Diagnosis of premature placental detachment

A rapid diagnosis of premature placental detachment is vital, especially in severe cases. For this reason, continuous monitoring of vital parameters and, via CTG (cardiotocography), imaging of the child’s heartbeat are necessary. A palpation of the abdomen and uterus serves to assess the height of the uterus and its tone.

The ultrasound can be used to check the position of the placenta and also show the activity of the child via its movements. It is also possible to detect possible bruising and the trigger of a premature placental detachment. In addition, a blood sample is taken in order to assess in particular the coagulation parameters, which can increase sharply in the event of a premature placental detachment.

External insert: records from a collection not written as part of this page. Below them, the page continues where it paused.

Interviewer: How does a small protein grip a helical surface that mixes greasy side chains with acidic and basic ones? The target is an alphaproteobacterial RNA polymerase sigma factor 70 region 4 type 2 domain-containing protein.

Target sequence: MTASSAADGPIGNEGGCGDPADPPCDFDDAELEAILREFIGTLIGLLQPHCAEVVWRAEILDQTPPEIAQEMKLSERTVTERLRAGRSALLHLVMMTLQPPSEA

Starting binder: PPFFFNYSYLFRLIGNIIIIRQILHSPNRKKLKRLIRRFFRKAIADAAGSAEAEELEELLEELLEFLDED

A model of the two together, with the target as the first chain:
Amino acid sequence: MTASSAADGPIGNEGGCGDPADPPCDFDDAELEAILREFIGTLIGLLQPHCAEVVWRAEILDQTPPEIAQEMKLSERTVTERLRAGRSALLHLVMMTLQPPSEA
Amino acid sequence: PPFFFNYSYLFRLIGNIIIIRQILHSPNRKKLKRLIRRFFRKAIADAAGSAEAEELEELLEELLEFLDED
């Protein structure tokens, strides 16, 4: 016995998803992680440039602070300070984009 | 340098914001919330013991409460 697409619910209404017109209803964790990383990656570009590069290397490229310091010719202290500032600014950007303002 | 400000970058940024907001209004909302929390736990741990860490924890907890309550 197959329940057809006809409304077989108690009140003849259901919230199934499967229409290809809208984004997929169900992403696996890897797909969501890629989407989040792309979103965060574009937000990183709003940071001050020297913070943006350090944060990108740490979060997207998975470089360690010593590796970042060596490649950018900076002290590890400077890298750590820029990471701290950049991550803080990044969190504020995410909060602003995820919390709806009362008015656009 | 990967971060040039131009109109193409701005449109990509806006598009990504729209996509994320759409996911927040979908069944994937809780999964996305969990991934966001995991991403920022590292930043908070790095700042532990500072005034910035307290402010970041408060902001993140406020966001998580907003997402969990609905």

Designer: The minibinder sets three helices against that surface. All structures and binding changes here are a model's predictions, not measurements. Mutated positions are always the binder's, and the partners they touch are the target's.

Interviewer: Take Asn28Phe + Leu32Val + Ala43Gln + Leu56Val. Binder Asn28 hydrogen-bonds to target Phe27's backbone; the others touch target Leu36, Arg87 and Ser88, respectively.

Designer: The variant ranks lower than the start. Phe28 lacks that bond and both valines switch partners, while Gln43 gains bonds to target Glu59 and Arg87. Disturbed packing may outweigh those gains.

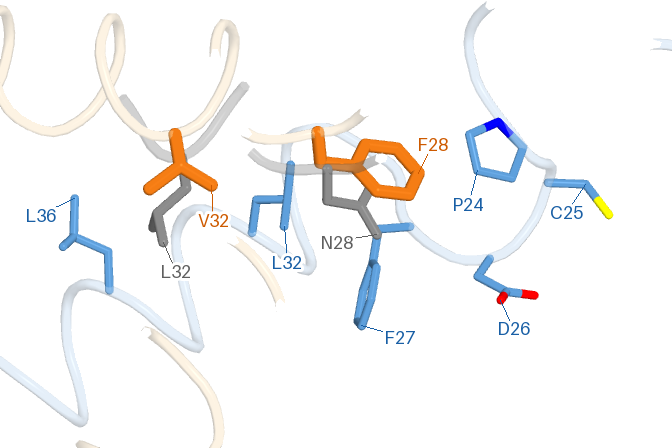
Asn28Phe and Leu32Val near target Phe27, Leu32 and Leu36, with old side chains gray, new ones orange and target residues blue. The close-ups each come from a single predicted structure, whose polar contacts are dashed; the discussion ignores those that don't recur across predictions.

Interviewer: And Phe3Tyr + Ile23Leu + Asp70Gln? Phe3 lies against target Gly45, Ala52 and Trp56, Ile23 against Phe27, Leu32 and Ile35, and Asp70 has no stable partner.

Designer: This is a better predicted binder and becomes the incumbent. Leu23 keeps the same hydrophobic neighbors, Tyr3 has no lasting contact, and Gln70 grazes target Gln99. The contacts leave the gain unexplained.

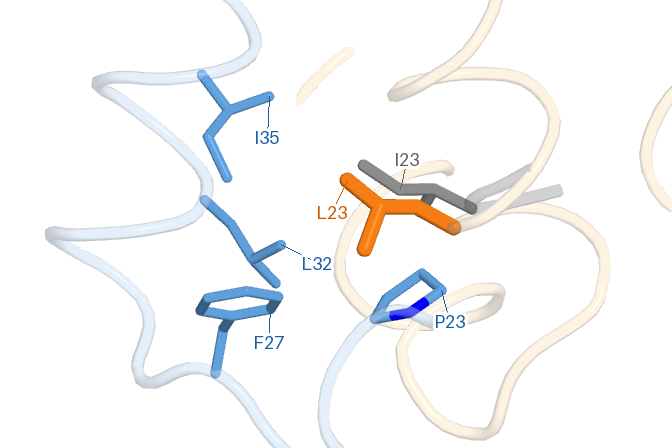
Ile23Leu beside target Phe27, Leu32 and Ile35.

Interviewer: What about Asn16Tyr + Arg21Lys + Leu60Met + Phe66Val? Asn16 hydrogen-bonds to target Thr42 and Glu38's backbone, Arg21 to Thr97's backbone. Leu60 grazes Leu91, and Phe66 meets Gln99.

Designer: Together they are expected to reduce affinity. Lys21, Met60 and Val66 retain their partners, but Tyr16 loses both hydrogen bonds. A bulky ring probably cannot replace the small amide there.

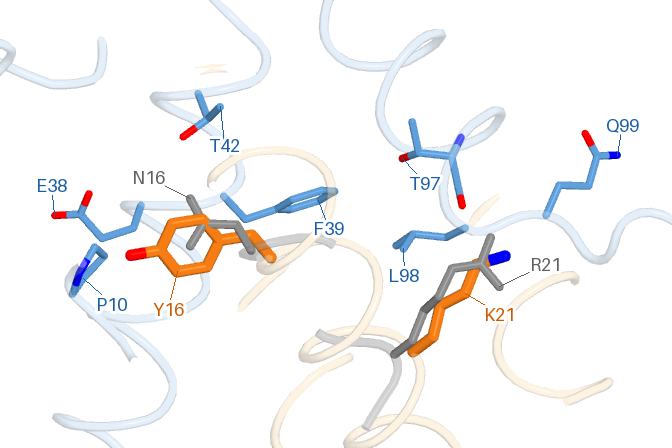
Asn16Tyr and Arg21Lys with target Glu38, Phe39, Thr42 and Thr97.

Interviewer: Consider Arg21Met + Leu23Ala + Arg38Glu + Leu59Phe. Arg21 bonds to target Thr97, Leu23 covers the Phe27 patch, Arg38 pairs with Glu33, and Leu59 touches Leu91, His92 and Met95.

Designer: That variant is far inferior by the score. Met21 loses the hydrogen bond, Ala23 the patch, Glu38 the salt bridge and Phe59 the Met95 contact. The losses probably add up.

The hemoglobin value is also determined to estimate the extent of a possible bleeding. Ultrasound is an indispensable diagnostic procedure in cases of suspected premature placental detachment. Ultrasound can be used to determine the location and position of the placenta.

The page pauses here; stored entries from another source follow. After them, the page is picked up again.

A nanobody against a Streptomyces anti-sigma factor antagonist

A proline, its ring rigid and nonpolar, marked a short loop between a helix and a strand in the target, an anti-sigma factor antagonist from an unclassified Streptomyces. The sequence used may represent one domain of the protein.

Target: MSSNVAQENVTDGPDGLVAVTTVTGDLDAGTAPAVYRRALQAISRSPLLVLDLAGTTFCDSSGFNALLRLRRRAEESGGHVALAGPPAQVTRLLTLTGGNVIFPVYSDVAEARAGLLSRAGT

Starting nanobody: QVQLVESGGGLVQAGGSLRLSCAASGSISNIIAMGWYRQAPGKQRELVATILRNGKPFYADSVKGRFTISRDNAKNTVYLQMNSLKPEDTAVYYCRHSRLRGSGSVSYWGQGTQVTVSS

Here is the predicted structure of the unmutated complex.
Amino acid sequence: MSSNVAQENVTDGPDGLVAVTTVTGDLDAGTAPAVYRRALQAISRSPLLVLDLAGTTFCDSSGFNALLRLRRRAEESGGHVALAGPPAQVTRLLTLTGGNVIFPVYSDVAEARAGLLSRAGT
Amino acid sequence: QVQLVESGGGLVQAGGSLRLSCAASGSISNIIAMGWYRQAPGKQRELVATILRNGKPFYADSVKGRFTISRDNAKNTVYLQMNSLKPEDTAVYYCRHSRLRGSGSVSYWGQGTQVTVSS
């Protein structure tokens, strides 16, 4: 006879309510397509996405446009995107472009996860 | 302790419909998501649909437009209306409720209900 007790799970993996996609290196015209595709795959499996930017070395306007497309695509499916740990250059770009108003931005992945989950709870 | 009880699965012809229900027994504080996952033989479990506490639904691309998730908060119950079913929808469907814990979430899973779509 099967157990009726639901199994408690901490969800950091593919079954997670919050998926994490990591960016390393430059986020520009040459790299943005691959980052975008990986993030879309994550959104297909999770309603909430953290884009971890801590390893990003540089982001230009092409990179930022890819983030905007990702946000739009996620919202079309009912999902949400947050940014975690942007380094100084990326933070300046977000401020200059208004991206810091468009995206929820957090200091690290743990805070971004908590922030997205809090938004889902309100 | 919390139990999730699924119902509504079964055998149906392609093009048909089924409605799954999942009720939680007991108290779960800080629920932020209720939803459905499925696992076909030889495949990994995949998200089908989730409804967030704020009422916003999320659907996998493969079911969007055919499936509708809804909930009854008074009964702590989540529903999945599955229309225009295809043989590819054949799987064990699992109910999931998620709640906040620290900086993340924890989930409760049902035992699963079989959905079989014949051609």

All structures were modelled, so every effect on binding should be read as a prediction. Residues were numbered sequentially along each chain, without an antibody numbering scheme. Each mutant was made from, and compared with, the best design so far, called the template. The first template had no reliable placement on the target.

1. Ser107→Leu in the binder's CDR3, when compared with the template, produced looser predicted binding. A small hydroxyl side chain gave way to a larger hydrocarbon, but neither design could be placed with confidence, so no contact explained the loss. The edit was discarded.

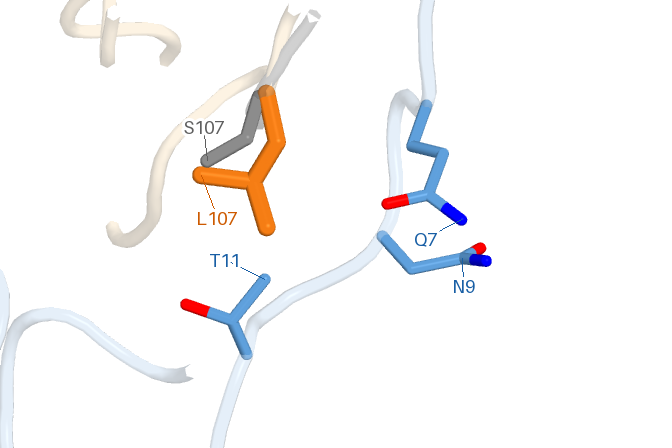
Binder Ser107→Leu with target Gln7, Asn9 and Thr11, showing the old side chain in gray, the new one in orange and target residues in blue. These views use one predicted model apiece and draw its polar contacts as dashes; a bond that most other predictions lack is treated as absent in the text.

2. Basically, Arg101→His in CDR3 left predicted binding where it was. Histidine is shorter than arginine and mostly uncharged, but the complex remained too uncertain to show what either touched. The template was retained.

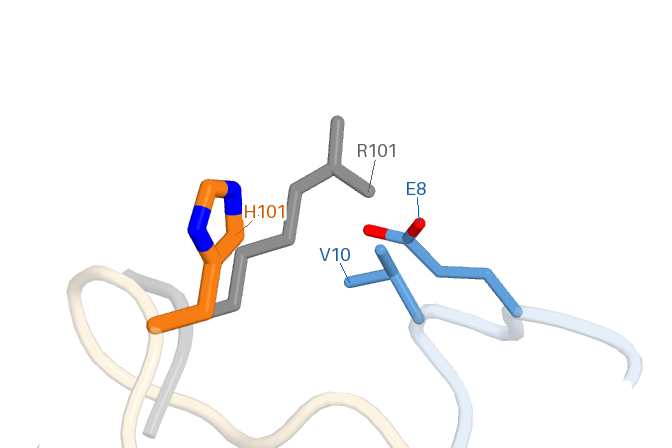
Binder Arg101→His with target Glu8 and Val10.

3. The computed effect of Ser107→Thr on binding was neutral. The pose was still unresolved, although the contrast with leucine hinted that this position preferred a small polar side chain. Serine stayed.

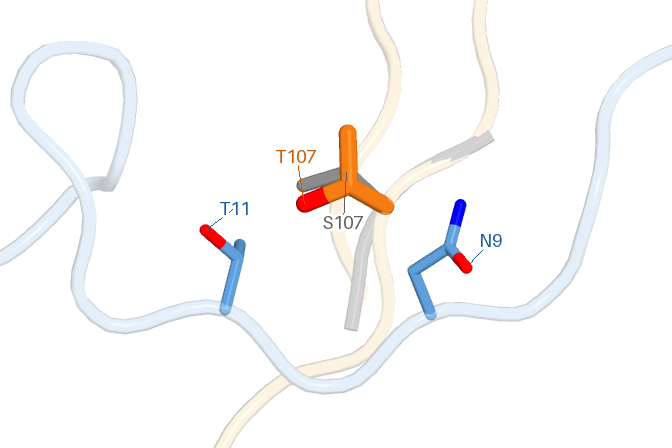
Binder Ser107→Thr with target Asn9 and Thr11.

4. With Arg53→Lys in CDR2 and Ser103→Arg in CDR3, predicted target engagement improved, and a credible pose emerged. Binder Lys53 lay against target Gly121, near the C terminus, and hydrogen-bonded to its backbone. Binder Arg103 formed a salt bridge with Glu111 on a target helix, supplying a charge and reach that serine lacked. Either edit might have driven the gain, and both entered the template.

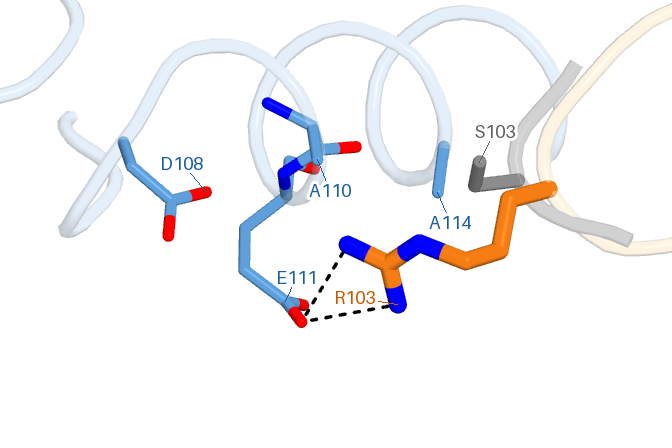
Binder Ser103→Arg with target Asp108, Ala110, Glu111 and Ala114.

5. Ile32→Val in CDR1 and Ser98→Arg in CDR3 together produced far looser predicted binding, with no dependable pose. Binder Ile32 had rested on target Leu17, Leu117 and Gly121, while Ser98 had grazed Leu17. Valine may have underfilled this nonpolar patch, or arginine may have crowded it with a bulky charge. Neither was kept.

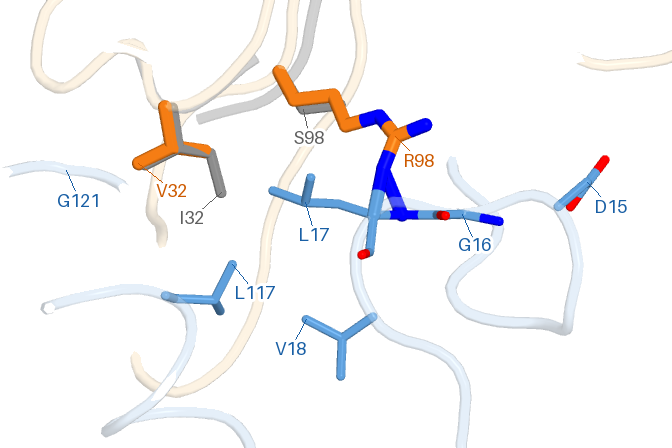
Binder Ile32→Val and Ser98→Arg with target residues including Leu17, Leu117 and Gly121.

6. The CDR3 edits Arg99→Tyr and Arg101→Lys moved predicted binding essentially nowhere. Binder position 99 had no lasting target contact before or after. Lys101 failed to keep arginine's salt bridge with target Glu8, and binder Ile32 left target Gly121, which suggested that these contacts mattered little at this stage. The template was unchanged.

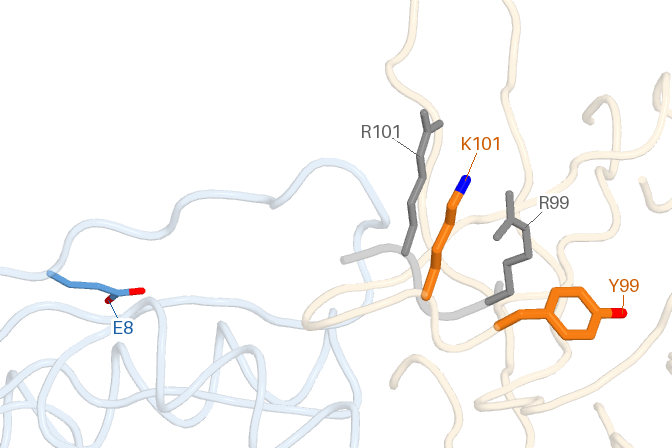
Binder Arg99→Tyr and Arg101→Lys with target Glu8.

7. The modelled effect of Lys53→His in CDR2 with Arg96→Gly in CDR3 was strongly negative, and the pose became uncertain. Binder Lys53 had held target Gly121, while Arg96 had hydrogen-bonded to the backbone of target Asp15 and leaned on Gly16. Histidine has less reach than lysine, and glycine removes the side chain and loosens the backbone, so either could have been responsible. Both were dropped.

In addition, it is possible to look for a hematoma, i.e. a bruise, between the placenta and the uterus, as this is one of the possible causes of premature placental detachment. The activity of the fetus can also be recorded by imaging its movements using ultrasound. The activity of the child is an important means of assessing the health status of the fetus, in addition to monitoring the child’s heart activity using a CTG device.The ultrasound procedure can also be used to detect placental diseases. A frequent disease is the calcification of the placenta.

Symptoms of premature placental detachment

Premature placental detachment is not always associated with symptoms. In 20-30% of cases, the placenta detachment remains completely free of symptoms and can only be detected with the ultrasound machine. The possible accompanying symptoms correlate with the degree of detachment.

Grade 1 of premature placental detachment is a very minor detachment, which in most cases causes no symptoms at all. If we speak of grade 2, it is a somewhat more severe detachment, which can be accompanied by slight vaginal bleeding. The uterus remains soft in its consistency.

The condition of the fetus is also usually unremarkable. Grade 3 describes a very pronounced placental detachment, which is associated with heavy bleeding and sometimes severe pain on the mother’s side. If the mother suffers massive blood loss, a state of shock may occur.

This bleeding does not always have to come out vaginally, in some cases the blood seeps behind the placenta and is not noticed at first. The uterus is hard and tense during the examination, the contractions can also increase massively and a so-called ‘contraction storm’ can occur. The child’s heart activity is pathologically altered and it suffers from a lack of oxygen.

The intrauterine death of the fetus in the womb can occur. In particularly severe cases, the mother’s coagulation disorders and disseminated intravascular coagulation (DIC) can occur, with an increased tendency to bleed due to the consumption of factors important for the coagulation process. A placental detachment is not always associated with symptoms.

Therefore, the absence of symptoms is no guarantee that the pregnancy will be regular and that the placenta will fit and function properly. In many cases, however, premature placental detachment is manifested by severe pain and increasing pressure sensitivity of the pregnant woman’s abdomen. Often the pain does not build up gradually, but starts very suddenly and with high intensity localized in the lower abdomen.

A quick consultation with a doctor is highly recommended. There need not always be signs of a premature placental detachment as about one third of the cases remain completely symptom-free. Therefore, the pregnant woman should always take advantage of the recommended medical check-ups during pregnancy, where, among other things, the placental seat and its functionality are assessed.

This allows changes to be recorded and acted upon if necessary. If vaginal bleeding suddenly occurs during pregnancy, there are several possible causes, and one must always consider the possibility of premature placental detachment. Therefore, the pregnant patient should always consult a doctor as soon as possible in case of bleeding and unclear pain.